I was off work n the Summer but didn't feel any better during in the sun. I had rashes from it. Im getting

mouth ulcers, pains in my hands and feet, headaches, visual disturbance, muscle pain and numb fingertips.

I had a rash on my face that my gp said was impetigo but I wasn't convinced. It got very close to my eye and he sent me to A&E who didn't know what it was so gave me antibiotics .

I looked at pictures of the Lupus butterfly rash and it looks just like what I had. I also had the disc rash in my fingers.

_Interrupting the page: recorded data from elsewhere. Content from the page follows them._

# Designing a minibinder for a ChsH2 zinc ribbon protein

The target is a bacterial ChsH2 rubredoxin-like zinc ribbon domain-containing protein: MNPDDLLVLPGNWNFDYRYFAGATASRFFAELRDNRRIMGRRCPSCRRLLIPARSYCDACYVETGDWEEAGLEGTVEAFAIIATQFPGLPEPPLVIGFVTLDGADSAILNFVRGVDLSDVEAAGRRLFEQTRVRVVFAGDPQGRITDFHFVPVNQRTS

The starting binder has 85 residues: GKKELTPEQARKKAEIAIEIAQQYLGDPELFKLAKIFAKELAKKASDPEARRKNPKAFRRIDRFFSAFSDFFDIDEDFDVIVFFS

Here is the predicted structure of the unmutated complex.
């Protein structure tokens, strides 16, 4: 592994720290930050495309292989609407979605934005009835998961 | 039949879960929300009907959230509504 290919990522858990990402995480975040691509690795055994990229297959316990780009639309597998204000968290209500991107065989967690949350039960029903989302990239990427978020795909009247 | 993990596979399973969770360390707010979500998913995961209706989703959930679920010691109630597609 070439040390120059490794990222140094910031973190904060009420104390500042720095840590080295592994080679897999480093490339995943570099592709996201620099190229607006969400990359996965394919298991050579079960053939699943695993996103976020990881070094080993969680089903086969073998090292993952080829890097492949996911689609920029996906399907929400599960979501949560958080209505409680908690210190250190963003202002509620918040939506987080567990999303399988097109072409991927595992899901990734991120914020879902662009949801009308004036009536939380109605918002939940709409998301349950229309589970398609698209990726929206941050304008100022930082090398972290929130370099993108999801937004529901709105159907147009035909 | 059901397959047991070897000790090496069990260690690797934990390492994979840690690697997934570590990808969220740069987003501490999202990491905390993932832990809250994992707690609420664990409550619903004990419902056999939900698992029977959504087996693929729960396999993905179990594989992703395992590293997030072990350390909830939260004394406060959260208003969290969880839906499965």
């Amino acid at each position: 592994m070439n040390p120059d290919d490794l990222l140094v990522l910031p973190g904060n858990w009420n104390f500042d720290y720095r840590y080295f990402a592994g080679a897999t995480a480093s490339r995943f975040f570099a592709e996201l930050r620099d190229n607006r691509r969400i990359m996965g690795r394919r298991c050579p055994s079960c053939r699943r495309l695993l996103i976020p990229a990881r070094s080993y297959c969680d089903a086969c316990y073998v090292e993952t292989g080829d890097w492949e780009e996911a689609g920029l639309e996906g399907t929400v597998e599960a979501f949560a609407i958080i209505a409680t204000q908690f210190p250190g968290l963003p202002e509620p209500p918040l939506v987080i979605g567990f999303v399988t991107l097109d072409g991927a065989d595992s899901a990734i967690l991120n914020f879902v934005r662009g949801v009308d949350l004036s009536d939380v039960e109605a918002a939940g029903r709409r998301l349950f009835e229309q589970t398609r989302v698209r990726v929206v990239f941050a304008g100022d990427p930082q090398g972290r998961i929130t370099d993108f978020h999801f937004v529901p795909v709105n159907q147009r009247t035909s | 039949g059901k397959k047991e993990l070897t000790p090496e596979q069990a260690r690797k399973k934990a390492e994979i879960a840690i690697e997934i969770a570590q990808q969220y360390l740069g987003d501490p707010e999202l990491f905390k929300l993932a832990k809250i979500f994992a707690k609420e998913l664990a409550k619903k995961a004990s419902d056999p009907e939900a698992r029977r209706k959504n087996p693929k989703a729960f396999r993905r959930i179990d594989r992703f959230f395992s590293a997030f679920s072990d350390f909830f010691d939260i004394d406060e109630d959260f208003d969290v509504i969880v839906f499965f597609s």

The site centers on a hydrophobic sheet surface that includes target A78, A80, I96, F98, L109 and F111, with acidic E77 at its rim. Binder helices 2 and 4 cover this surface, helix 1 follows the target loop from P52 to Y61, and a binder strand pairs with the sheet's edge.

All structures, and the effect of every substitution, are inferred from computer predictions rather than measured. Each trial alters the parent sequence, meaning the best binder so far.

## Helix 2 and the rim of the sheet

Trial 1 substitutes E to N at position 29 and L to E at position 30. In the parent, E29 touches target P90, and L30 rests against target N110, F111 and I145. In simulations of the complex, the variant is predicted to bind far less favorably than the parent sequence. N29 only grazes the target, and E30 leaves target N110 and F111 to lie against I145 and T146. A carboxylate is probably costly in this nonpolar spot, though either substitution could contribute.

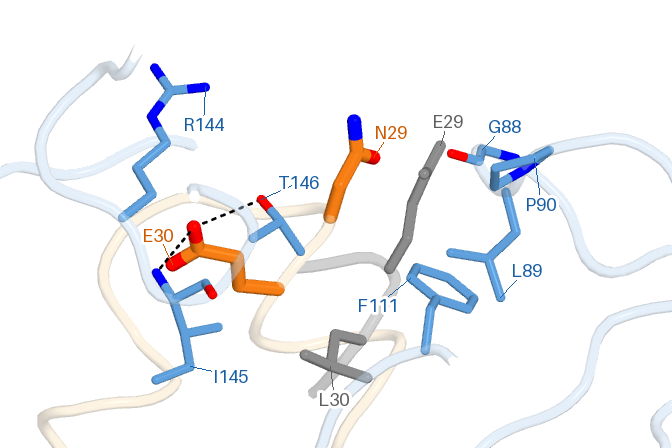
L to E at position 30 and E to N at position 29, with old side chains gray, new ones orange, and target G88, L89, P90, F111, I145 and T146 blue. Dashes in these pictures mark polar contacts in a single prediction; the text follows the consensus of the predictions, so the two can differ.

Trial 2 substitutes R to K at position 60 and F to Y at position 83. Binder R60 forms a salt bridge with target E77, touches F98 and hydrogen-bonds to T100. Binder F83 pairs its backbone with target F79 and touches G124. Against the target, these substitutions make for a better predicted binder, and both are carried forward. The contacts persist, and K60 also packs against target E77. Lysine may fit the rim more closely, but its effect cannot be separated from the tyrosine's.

It is SLE I'm being tested for.

I get migraines, joint aches (bit like when you have the flu), very stiff mainly in the mornings but carries on throughout the day, sudden tiredness that I can't shake, numb fingers and toes, rashes that are all different (some like blisters others similar to excema) chest pain and pain in my lower left back

Not sure which one I'm being tested for

It all came about as I went to the GP with migraines. I've been worried about them for years as my mum died from a blood clot that had got into her brain and shed been having migraines similar to mine. He asked if I had x,x and x symptoms, I said yes to pretty much all of them. He took different blood tests every week for 6 weeks and they all came back 'abnormal'. Next thing I know I was being booked in for rheumatology and haemeotology and the GP kept mentioning lupus

It's very confusing!

I don't get the butterfly rash, but I do get the rash on my hands, wrists and legs

BopsX3, I suspect you are being tested for SLE with your impressive set of symptoms.

The other sort is discoid lupus - which is basically the rashes without the rest of the SLE symptoms.

My friend's mum had Lupus for years and years. Unfortunately for her it took a long time to get diagnosed - with the glorious benefit of hindsight she'd been having symptoms for about 25 years before anyone realised that anything was wrong. She lived another 15 or so years after that and died when she was 70. If only she'd had the right treatment years before.